MTHFR is an enzyme needed for the body to break down vitamin B9, also known as folate or folic acid. It also helps convert the toxic amino acid homocysteine into the antidepressant amino acid s-adenysl-methionine. However, a significant segment of the population (some estimate 40%) have a genetic mutation in the MTHFR gene that interferes with the body’s ability to break down B vitamins and is linked to higher levels of homocysteine. MTHFR mutations are also linked to depression.
A 2016 study by Arnold W. Mech and Andrew Farah in the Journal of Clinical Psychiatry found that treating people with major depression and a MTHFR deficiency using a combination of micronutrients and already-broken-down B vitamins improved their depression and reduced their homocysteine levels compared to placebo.

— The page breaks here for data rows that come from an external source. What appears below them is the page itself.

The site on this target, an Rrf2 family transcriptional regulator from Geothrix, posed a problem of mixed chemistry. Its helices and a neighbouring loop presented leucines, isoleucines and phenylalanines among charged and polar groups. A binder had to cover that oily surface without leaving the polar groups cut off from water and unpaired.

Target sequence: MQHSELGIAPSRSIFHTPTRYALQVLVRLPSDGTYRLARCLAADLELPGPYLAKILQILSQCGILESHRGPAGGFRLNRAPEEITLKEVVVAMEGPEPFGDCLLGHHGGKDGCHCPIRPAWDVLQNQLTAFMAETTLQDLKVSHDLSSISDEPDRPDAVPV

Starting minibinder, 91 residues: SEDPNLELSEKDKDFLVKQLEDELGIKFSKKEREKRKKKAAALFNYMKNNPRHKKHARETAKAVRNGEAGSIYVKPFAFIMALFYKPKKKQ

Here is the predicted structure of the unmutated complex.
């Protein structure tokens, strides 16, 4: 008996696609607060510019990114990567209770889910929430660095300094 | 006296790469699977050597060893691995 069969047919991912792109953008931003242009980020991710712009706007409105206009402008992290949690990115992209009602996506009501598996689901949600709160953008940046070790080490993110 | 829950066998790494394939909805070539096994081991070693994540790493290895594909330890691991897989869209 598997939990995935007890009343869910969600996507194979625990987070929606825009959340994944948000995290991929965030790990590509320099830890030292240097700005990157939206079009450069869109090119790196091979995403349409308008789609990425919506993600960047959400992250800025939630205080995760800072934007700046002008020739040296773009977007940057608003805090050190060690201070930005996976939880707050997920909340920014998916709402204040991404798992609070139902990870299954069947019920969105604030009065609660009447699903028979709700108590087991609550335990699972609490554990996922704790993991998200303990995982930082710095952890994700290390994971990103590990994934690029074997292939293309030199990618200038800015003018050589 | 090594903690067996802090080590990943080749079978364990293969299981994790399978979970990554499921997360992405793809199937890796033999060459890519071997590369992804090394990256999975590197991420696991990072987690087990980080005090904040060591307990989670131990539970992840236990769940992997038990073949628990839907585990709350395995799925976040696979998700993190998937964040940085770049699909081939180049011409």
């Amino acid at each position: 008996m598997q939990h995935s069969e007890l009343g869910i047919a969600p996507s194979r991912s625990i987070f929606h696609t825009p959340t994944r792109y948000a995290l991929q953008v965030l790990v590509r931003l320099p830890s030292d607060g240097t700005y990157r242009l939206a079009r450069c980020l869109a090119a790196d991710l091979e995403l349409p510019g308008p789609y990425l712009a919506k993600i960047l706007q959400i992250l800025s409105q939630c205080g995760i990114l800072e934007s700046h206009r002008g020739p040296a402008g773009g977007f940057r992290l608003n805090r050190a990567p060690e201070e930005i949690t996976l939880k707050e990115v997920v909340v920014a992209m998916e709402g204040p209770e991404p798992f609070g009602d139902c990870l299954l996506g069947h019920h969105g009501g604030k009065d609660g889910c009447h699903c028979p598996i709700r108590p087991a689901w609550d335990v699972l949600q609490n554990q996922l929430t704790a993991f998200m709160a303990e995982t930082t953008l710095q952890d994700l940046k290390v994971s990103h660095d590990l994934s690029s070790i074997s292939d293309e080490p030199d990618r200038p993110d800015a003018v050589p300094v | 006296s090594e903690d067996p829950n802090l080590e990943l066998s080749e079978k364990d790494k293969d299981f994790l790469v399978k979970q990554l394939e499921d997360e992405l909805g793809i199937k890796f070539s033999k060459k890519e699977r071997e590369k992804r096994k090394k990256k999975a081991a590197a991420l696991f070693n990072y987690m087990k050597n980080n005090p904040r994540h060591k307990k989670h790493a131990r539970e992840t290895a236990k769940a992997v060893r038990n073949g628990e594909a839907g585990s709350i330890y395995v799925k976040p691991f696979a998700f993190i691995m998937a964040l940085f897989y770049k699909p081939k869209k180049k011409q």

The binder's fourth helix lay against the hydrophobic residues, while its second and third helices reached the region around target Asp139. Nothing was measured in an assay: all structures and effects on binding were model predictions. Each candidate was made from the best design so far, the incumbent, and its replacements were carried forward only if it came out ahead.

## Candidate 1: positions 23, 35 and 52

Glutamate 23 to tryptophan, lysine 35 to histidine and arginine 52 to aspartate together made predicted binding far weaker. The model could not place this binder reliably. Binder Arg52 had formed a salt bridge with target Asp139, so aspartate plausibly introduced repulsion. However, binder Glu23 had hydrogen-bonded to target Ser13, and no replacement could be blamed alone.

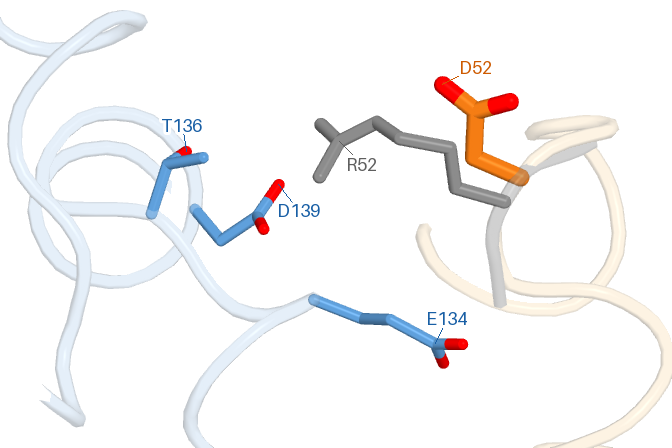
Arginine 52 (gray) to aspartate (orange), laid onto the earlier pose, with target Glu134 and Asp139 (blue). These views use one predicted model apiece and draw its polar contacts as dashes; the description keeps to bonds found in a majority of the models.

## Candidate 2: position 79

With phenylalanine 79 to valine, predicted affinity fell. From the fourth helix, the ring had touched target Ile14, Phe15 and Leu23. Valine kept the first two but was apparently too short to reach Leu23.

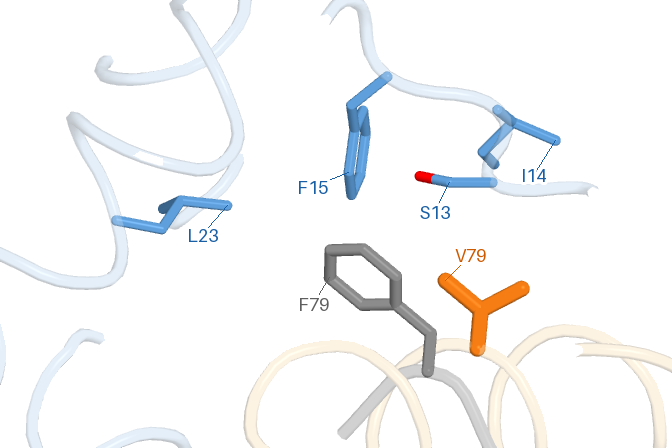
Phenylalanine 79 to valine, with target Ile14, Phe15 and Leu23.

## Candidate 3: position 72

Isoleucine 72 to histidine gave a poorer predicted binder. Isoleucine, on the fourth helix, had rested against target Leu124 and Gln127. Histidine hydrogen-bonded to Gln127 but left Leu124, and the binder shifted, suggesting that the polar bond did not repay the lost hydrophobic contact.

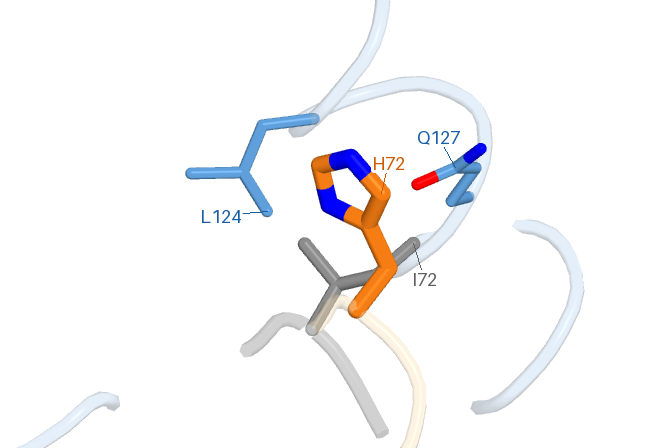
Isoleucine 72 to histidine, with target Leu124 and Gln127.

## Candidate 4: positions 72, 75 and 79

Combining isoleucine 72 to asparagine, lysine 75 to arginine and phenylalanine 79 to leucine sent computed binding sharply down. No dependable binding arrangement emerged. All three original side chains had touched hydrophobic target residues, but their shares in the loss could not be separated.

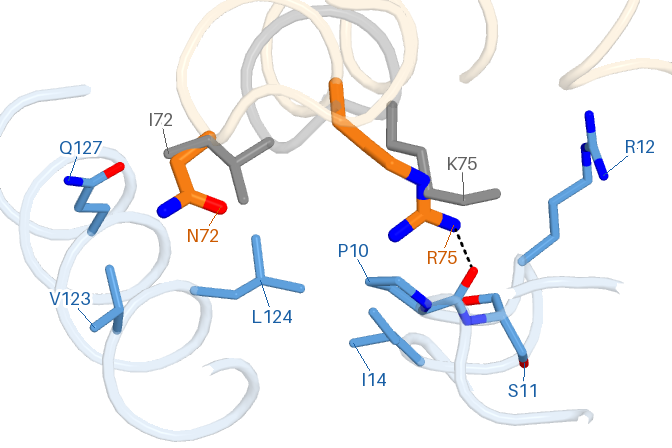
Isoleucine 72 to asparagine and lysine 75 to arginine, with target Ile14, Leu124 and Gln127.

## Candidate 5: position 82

The study included 330 adult patients with major depression and one of two genetic variants in the MTHFR gene—C677T or A1298C. Of those who received the metabolized vitamins, 82.4% showed reduced homocysteine levels. Those who received placebo showed a small average increase in homocysteine. The vitamin group also saw a large drop in depression symptoms on average after 8 weeks, with 42% achieving full remission. There were no side effects.
These findings suggest that homocysteine levels play a role in depression and that metabolized B vitamins can be an effective treatment for depression, particularly in those with a MTHFR deficiency. A metabolized form of folate that is commercially available is called L-methylfolate.